Making plans unique and personalized to users.
Modular topics and end of week prompts allowed users to craft their own program based on their interests and struggles. This format also allowed us to add modules in response to user’s struggles that we gathered at the end of each week and provide the support that they needed at the right time, thereby making plans feel personal and relevant.

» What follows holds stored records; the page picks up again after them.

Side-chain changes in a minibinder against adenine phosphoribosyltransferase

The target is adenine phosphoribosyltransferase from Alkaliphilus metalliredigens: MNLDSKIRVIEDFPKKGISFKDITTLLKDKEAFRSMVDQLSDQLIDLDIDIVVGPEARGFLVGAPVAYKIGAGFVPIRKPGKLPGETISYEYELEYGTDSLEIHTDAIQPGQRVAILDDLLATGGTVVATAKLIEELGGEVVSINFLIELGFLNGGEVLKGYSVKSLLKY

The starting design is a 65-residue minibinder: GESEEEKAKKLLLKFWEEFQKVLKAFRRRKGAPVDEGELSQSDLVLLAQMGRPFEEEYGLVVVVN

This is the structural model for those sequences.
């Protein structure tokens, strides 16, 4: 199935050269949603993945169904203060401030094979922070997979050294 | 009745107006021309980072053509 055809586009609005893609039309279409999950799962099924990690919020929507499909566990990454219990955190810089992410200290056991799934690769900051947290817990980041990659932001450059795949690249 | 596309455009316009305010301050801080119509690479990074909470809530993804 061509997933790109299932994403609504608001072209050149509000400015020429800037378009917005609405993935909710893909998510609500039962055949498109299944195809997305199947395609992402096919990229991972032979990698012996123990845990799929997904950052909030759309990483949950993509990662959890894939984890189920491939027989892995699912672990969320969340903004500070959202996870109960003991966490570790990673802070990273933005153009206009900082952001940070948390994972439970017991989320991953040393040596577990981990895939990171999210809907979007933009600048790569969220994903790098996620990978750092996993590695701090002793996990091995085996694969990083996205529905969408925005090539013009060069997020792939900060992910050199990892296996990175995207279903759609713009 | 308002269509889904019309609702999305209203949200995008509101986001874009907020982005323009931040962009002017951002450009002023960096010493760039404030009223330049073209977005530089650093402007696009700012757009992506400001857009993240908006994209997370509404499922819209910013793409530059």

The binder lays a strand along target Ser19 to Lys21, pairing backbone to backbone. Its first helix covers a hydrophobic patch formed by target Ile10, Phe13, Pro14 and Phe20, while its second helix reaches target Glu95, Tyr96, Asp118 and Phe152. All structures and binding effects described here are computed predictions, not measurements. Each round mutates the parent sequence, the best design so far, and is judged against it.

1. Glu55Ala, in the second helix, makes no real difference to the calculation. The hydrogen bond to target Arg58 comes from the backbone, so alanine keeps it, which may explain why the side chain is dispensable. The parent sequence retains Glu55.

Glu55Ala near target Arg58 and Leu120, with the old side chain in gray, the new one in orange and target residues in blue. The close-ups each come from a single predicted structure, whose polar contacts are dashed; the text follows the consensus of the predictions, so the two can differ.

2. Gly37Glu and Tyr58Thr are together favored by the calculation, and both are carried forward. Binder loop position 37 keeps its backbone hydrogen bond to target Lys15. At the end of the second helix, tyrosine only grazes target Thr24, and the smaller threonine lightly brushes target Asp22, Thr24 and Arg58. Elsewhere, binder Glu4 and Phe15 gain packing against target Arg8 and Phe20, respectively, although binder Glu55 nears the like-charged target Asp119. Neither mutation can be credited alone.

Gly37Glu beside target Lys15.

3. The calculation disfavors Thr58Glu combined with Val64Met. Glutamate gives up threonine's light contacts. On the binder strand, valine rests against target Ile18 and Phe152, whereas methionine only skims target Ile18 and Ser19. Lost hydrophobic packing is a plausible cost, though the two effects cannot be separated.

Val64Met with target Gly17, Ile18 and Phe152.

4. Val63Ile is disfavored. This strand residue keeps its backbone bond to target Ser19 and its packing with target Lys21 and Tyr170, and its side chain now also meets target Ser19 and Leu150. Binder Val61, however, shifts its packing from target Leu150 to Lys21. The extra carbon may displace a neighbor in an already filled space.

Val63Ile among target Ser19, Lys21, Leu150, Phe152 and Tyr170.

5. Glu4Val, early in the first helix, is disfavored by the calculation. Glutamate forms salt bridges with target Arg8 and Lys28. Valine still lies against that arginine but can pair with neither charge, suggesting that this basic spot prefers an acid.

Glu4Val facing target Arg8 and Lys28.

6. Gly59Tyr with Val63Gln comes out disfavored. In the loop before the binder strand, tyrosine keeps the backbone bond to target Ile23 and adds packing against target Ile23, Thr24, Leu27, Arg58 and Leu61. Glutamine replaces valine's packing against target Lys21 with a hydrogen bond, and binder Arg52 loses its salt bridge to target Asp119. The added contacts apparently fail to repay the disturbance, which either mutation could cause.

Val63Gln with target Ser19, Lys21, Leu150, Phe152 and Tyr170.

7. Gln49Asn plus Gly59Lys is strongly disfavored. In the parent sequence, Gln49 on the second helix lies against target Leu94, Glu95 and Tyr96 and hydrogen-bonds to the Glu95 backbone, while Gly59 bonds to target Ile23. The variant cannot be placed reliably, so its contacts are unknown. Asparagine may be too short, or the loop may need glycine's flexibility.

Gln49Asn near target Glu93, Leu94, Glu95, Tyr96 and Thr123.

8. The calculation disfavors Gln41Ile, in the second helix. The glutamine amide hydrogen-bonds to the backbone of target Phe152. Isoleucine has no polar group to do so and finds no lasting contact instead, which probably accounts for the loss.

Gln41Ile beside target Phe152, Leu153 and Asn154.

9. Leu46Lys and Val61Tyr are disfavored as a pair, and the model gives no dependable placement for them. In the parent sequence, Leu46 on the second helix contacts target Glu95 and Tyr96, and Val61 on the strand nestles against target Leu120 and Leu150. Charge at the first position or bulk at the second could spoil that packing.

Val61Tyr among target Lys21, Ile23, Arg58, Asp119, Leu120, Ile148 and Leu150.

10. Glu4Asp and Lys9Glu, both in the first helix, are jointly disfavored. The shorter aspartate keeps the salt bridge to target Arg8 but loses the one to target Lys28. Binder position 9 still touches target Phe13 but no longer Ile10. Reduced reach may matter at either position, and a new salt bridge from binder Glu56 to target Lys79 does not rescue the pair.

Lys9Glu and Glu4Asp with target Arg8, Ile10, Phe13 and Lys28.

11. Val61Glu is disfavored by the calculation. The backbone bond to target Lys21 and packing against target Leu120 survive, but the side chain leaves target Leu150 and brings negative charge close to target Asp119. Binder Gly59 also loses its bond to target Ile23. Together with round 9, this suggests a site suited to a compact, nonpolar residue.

THE PROCESS OF TAKING A CONCEPT FEATURE TO MVP RELEASE
While this project started off as a personal initiative, the entire company brought it to life. Many different roles ranging from product, customer happiness, nutrition science, user research, data science, backend engineers, frontend engineers and content creators were involved. Because of how complex this feature is, we needed to figure out how to release a small version to proof the feature out.
The process:
Together with the team, we narrowed the scope of the feature for MVP release by:
leaning on data science and devs to identify feasibility of different aspects to start.
identifying essential elements of the feature for MVP (Must haves vs nice to have vs bells and whistles)

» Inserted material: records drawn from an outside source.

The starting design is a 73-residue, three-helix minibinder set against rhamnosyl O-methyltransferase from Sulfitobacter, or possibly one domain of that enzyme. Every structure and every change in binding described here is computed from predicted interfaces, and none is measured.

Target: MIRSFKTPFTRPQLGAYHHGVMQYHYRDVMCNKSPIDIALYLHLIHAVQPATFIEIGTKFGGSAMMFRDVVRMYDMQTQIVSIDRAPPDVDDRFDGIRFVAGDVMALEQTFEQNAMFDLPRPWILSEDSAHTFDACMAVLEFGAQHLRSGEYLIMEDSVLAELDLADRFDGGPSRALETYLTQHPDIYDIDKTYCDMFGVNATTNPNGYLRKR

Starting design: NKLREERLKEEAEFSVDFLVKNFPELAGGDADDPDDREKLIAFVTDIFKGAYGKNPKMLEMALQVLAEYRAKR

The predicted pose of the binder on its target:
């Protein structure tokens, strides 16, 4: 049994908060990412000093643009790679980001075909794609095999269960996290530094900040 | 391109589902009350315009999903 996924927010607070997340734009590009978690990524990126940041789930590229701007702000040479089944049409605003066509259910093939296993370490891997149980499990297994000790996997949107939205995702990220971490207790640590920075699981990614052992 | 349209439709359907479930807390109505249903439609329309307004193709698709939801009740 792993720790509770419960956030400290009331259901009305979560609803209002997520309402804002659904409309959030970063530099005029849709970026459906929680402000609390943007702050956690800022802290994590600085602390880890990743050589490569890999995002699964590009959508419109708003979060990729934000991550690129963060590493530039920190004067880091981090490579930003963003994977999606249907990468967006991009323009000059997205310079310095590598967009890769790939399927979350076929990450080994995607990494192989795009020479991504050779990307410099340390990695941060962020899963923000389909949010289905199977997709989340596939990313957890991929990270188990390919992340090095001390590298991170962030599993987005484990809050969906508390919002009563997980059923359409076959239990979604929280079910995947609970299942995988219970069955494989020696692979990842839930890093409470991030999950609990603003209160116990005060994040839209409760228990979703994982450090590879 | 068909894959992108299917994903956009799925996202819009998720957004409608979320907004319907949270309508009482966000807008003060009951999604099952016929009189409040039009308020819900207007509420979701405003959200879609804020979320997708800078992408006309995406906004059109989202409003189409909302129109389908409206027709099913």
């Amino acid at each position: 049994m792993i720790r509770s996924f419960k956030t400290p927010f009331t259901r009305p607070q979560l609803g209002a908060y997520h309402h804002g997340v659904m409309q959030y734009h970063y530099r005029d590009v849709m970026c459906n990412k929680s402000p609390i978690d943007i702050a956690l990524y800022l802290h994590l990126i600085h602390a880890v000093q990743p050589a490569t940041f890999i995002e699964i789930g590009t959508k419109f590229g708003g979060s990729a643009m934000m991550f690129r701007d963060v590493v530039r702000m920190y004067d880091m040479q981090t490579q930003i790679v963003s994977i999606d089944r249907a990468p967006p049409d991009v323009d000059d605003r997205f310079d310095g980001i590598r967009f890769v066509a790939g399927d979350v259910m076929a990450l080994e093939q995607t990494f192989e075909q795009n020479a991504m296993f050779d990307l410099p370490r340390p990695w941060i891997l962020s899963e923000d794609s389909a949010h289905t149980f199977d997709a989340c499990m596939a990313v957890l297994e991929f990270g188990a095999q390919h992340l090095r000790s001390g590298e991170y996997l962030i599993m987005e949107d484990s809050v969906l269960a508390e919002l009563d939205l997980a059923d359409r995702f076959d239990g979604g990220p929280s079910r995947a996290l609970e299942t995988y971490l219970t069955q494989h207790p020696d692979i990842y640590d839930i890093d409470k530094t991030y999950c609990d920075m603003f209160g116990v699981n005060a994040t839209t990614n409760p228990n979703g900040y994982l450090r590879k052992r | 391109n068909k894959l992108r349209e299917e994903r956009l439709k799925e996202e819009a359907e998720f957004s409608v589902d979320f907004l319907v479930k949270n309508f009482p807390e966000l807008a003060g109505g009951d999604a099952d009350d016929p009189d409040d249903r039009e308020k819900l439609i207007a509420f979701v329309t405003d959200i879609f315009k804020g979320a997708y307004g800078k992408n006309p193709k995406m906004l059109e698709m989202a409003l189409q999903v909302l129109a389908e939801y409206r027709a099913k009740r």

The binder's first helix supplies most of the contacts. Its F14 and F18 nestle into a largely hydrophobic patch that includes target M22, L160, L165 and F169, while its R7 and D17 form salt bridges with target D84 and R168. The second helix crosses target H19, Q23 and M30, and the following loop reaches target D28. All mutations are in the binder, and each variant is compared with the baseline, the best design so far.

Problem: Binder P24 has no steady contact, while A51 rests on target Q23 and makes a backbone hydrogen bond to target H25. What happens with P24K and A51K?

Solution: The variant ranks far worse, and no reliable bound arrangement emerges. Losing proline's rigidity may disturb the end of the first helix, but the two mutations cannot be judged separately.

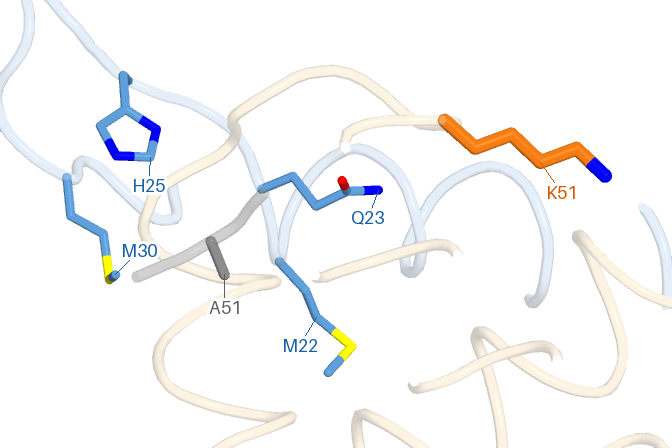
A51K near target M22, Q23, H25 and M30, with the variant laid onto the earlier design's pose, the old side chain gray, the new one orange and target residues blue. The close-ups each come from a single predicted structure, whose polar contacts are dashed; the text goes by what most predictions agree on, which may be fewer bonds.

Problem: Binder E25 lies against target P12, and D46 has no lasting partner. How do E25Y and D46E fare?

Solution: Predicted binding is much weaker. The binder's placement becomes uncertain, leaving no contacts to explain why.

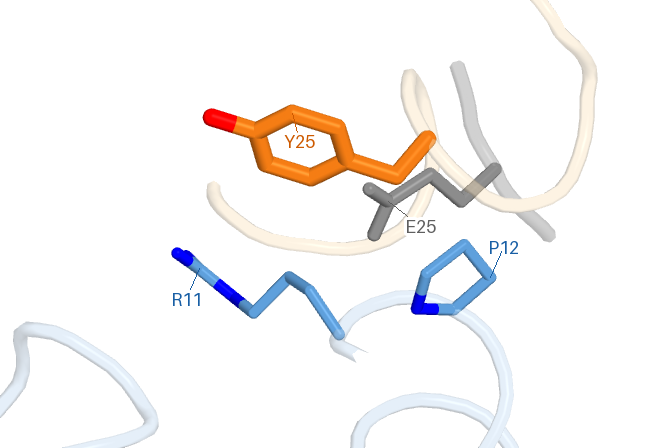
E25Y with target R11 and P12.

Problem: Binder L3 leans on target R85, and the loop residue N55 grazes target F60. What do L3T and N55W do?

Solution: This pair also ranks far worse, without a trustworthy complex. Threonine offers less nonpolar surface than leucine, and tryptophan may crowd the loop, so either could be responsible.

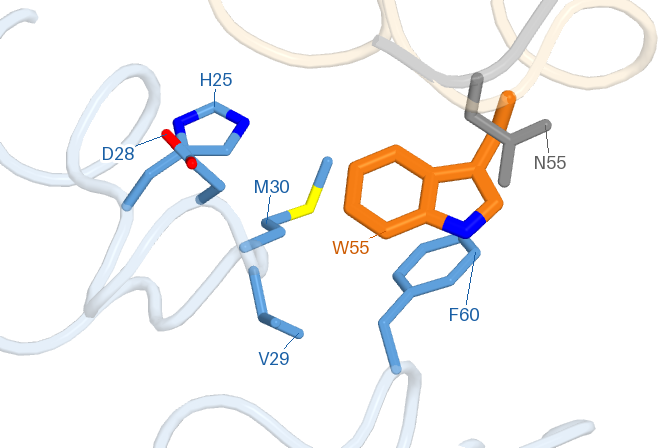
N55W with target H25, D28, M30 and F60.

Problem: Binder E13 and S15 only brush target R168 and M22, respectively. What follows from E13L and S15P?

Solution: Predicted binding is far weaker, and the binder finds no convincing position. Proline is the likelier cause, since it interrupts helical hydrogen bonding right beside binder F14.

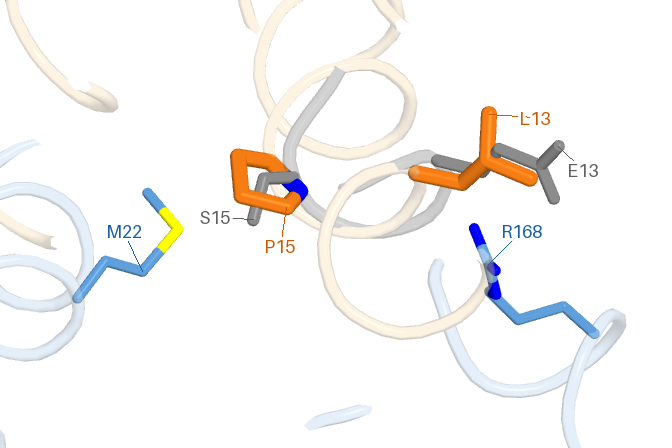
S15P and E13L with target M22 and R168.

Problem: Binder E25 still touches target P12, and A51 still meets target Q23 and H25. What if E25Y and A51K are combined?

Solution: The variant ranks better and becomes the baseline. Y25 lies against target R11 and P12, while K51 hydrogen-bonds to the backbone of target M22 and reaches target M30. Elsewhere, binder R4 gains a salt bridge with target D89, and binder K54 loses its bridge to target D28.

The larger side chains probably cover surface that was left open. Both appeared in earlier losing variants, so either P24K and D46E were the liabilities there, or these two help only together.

mapping out features based on impact vs feasibility to help with prioritization
Breaking up features into release phases.

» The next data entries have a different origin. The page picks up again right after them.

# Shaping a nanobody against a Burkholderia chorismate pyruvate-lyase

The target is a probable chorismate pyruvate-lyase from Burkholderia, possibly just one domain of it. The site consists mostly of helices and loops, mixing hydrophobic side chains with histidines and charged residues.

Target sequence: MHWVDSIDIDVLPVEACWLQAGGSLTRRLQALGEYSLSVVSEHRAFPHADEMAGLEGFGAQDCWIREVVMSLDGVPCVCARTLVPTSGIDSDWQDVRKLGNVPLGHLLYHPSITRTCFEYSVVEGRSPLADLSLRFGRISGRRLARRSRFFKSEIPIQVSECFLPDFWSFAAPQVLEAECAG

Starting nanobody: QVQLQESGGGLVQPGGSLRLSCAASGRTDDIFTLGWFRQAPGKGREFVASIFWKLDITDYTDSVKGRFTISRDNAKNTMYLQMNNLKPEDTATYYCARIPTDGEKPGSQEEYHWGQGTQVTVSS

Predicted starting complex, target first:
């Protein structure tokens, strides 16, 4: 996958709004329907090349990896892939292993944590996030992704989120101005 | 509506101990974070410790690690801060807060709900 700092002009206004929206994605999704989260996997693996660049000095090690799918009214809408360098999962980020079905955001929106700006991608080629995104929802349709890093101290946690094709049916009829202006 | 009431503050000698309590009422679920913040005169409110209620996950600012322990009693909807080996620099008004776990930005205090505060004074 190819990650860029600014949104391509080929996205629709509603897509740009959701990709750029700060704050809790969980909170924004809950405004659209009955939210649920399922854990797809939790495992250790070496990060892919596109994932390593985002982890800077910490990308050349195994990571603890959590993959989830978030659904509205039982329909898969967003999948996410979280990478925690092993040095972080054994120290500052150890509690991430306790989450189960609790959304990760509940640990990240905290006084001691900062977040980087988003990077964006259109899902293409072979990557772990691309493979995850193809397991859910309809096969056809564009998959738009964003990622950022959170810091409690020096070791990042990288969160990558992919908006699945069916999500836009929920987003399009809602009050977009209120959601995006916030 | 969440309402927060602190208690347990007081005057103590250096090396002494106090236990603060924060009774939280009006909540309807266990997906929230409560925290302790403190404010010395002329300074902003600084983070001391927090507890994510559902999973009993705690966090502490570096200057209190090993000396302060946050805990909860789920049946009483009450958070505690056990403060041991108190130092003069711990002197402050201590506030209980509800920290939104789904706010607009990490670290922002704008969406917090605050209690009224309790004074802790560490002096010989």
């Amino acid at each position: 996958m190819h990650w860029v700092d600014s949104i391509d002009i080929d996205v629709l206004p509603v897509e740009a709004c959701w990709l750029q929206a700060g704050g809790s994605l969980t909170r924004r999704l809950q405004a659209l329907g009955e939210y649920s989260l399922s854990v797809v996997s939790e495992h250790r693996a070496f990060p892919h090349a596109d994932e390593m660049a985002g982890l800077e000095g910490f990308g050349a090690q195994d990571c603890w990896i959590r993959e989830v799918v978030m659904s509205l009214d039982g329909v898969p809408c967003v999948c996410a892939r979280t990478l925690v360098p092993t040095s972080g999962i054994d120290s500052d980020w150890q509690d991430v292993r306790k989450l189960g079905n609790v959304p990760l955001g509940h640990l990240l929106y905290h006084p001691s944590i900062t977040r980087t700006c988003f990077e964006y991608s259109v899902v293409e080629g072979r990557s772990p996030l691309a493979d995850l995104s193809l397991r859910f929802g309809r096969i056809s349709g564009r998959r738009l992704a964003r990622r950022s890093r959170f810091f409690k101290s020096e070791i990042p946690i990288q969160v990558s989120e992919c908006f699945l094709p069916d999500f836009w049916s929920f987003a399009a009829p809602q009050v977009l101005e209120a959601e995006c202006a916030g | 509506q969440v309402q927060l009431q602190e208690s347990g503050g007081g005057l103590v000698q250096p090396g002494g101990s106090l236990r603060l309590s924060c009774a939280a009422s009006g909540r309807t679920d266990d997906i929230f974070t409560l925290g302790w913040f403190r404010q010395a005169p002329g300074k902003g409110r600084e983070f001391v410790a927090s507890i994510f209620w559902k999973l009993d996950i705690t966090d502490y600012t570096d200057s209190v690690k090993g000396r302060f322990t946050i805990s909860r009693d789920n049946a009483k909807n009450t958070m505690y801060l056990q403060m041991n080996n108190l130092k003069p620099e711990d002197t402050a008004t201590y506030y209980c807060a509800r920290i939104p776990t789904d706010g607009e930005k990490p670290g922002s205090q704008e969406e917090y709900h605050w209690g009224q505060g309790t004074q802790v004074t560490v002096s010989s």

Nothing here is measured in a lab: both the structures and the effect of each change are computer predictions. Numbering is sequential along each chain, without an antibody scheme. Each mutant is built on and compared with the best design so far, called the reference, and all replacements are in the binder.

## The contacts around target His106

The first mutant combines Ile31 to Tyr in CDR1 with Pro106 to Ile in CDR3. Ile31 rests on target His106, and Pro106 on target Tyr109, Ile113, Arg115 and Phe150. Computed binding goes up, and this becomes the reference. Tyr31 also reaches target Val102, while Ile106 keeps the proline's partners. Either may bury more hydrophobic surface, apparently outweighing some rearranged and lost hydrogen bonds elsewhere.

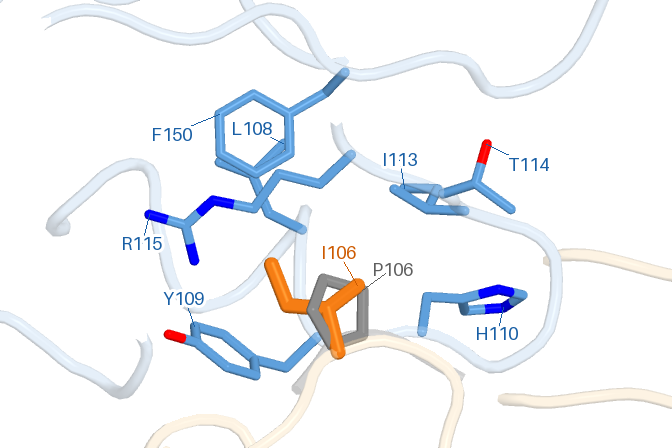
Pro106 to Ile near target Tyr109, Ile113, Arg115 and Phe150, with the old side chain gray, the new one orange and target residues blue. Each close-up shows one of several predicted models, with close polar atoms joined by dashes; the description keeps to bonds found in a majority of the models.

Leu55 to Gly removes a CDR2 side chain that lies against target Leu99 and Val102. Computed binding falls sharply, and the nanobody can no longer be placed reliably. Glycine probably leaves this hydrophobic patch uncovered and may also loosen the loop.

Identified what plans to release based on user survey interest and complexity of content generation. Leveraging existing content from the MyFitnessPal blog for the first batch of plans bought us time while the content team generated new content.
Setting ourselves up for success for future iterations:
Having a full vision of what the feature was kept the team engaged about the potential and impact of our work. It also created a roadmap that kept improvements lined up.
Releasing milestones to beta users for feedback, even when the feature had no content. This allowed us to regularly measure interest for the feature, generate excitement, and course correct if needed.
Recognizing the shortcomings of the MVP due to the scaled down nature of the feature allowed us to explain shortcomings in performance and prevent the project from shutting down due to low numbers.
PILOT OUTCOMES
Overall, we’ve confirmed that there’s a demand and interest in a plans/coaching offering and that it was a feature that users were most willing to pay for. The failures of the pilot showed us that content needed to be engaging and personalized, offering users with specific feedback on their data, rather than just generic education.
While there’s interest in further developing this feature, we’ve learnt that the company and its data is not fully equipped to support the full vision at the moment. Further iterations were put on hold while we lay the groundwork and invest in the resources and infrastructure for the next round.
Impact from Plans feature:
Total sign ups: 294, 616 users.
Number of plans to date: 20 plans
Overall user retention of users that started a plan: +28% on iOS, +76% on Android**
New user retention of users that started a plan: +54% on iOS, +87% on Android**
Premium trial start conversion rates increased: +16% on iOS, +18% on Android
Based on revenue generated from the pilot, projected revenue of $2M from Plans feature alone.
Plans feature leveraged as the annual engagement program for New Year’s Rush.
The launch of new plans is used to boost Premium conversion seasonally.
**Android faced higher success than iOS because of increased discoverability of feature due to its placement as a main nav bar item.